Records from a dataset
·····
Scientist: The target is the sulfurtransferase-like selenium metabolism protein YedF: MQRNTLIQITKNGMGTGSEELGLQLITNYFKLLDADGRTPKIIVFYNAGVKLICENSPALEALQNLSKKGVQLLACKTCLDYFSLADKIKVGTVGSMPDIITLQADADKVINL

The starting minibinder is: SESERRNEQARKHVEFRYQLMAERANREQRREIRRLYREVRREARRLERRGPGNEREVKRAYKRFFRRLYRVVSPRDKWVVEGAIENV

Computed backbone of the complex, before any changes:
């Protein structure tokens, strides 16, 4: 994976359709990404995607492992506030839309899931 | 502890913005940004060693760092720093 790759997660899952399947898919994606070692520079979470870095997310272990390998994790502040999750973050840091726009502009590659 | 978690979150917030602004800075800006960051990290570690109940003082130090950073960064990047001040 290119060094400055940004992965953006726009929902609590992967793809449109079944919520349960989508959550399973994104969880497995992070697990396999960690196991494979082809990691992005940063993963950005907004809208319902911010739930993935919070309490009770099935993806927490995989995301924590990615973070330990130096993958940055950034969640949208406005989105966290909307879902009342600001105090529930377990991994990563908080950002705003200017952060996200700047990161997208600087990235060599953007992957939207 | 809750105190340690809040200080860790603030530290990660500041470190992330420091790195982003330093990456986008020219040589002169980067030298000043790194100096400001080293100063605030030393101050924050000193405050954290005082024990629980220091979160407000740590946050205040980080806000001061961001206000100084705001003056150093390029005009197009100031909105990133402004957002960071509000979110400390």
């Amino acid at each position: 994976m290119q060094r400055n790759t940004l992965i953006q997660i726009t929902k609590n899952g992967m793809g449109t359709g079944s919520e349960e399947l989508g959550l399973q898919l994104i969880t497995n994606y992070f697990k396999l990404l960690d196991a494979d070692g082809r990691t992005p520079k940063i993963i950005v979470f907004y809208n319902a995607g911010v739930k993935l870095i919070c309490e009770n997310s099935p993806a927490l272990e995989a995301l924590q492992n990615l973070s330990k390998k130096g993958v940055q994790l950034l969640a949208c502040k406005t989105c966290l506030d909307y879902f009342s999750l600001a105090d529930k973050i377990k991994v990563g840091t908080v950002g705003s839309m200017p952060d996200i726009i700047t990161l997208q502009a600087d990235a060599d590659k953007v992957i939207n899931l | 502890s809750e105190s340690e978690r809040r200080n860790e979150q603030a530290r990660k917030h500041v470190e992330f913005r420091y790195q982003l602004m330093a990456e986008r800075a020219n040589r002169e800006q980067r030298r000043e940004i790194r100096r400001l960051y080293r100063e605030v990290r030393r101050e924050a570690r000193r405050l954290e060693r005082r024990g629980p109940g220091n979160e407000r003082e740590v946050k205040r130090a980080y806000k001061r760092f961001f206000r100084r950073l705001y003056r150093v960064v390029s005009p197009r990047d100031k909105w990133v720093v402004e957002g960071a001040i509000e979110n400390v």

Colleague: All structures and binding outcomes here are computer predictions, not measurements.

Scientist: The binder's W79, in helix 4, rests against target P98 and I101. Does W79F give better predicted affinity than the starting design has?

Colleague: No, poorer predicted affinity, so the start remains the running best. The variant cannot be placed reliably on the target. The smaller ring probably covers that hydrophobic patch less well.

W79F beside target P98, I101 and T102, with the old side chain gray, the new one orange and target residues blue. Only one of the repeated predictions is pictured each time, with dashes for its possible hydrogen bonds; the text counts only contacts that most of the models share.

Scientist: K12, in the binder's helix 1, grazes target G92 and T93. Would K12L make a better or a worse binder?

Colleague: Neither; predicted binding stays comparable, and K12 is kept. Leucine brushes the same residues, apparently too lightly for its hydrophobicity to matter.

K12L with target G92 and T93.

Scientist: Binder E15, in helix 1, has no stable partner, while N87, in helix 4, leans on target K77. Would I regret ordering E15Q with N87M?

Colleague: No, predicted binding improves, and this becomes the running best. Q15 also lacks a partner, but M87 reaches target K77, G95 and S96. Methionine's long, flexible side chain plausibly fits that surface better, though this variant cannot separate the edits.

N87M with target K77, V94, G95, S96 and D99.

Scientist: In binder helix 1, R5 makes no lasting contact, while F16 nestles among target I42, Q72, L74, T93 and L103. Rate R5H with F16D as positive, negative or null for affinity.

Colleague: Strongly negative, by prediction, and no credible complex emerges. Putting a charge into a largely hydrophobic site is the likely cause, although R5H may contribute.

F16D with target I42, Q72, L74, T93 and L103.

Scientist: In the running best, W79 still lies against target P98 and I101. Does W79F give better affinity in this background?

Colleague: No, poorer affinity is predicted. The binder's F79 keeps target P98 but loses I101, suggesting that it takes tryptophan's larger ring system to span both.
·····
WORK TASK: Write all the data out again, exactly.

RESULT FOR THIS TASK:
Scientist: The target is the sulfurtransferase-like selenium metabolism protein YedF: MQRNTLIQITKNGMGTGSEELGLQLITNYFKLLDADGRTPKIIVFYNAGVKLICENSPALEALQNLSKKGVQLLACKTCLDYFSLADKIKVGTVGSMPDIITLQADADKVINL

The starting minibinder is: SESERRNEQARKHVEFRYQLMAERANREQRREIRRLYREVRREARRLERRGPGNEREVKRAYKRFFRRLYRVVSPRDKWVVEGAIENV

Computed backbone of the complex, before any changes:
């Protein structure tokens, strides 16, 4: 994976359709990404995607492992506030839309899931 | 502890913005940004060693760092720093 790759997660899952399947898919994606070692520079979470870095997310272990390998994790502040999750973050840091726009502009590659 | 978690979150917030602004800075800006960051990290570690109940003082130090950073960064990047001040 290119060094400055940004992965953006726009929902609590992967793809449109079944919520349960989508959550399973994104969880497995992070697990396999960690196991494979082809990691992005940063993963950005907004809208319902911010739930993935919070309490009770099935993806927490995989995301924590990615973070330990130096993958940055950034969640949208406005989105966290909307879902009342600001105090529930377990991994990563908080950002705003200017952060996200700047990161997208600087990235060599953007992957939207 | 809750105190340690809040200080860790603030530290990660500041470190992330420091790195982003330093990456986008020219040589002169980067030298000043790194100096400001080293100063605030030393101050924050000193405050954290005082024990629980220091979160407000740590946050205040980080806000001061961001206000100084705001003056150093390029005009197009100031909105990133402004957002960071509000979110400390």
């Amino acid at each position: 994976m290119q060094r400055n790759t940004l992965i953006q997660i726009t929902k609590n899952g992967m793809g449109t359709g079944s919520e349960e399947l989508g959550l399973q898919l994104i969880t497995n994606y992070f697990k396999l990404l960690d196991a494979d070692g082809r990691t992005p520079k940063i993963i950005v979470f907004y809208n319902a995607g911010v739930k993935l870095i919070c309490e009770n997310s099935p993806a927490l272990e995989a995301l924590q492992n990615l973070s330990k390998k130096g993958v940055q994790l950034l969640a949208c502040k406005t989105c966290l506030d909307y879902f009342s999750l600001a105090d529930k973050i377990k991994v990563g840091t908080v950002g705003s839309m200017p952060d996200i726009i700047t990161l997208q502009a600087d990235a060599d590659k953007v992957i939207n899931l | 502890s809750e105190s340690e978690r809040r200080n860790e979150q603030a530290r990660k917030h500041v470190e992330f913005r420091y790195q982003l602004m330093a990456e986008r800075a020219n040589r002169e800006q980067r030298r000043e940004i790194r100096r400001l960051y080293r100063e605030v990290r030393r101050e924050a570690r000193r405050l954290e060693r005082r024990g629980p109940g220091n979160e407000r003082e740590v946050k205040r130090a980080y806000k001061r760092f961001f206000r100084r950073l705001y003056r150093v960064v390029s005009p197009r990047d100031k909105w990133v720093v402004e957002g960071a001040i509000e979110n400390v």

Colleague: All structures and binding outcomes here are computer predictions, not measurements.

Scientist: The binder's W79, in helix 4, rests against target P98 and I101. Does W79F give better predicted affinity than the starting design has?

Colleague: No, poorer predicted affinity, so the start remains the running best. The variant cannot be placed reliably on the target. The smaller ring probably covers that hydrophobic patch less well.

W79F beside target P98, I101 and T102, with the old side chain gray, the new one orange and target residues blue. Only one of the repeated predictions is pictured each time, with dashes for its possible hydrogen bonds; the text counts only contacts that most of the models share.

Scientist: K12, in the binder's helix 1, grazes target G92 and T93. Would K12L make a better or a worse binder?

Colleague: Neither; predicted binding stays comparable, and K12 is kept. Leucine brushes the same residues, apparently too lightly for its hydrophobicity to matter.

K12L with target G92 and T93.

Scientist: Binder E15, in helix 1, has no stable partner, while N87, in helix 4, leans on target K77. Would I regret ordering E15Q with N87M?

Colleague: No, predicted binding improves, and this becomes the running best. Q15 also lacks a partner, but M87 reaches target K77, G95 and S96. Methionine's long, flexible side chain plausibly fits that surface better, though this variant cannot separate the edits.

N87M with target K77, V94, G95, S96 and D99.

Scientist: In binder helix 1, R5 makes no lasting contact, while F16 nestles among target I42, Q72, L74, T93 and L103. Rate R5H with F16D as positive, negative or null for affinity.

Colleague: Strongly negative, by prediction, and no credible complex emerges. Putting a charge into a largely hydrophobic site is the likely cause, although R5H may contribute.

F16D with target I42, Q72, L74, T93 and L103.

Scientist: In the running best, W79 still lies against target P98 and I101. Does W79F give better affinity in this background?

Colleague: No, poorer affinity is predicted. The binder's F79 keeps target P98 but loses I101, suggesting that it takes tryptophan's larger ring system to span both.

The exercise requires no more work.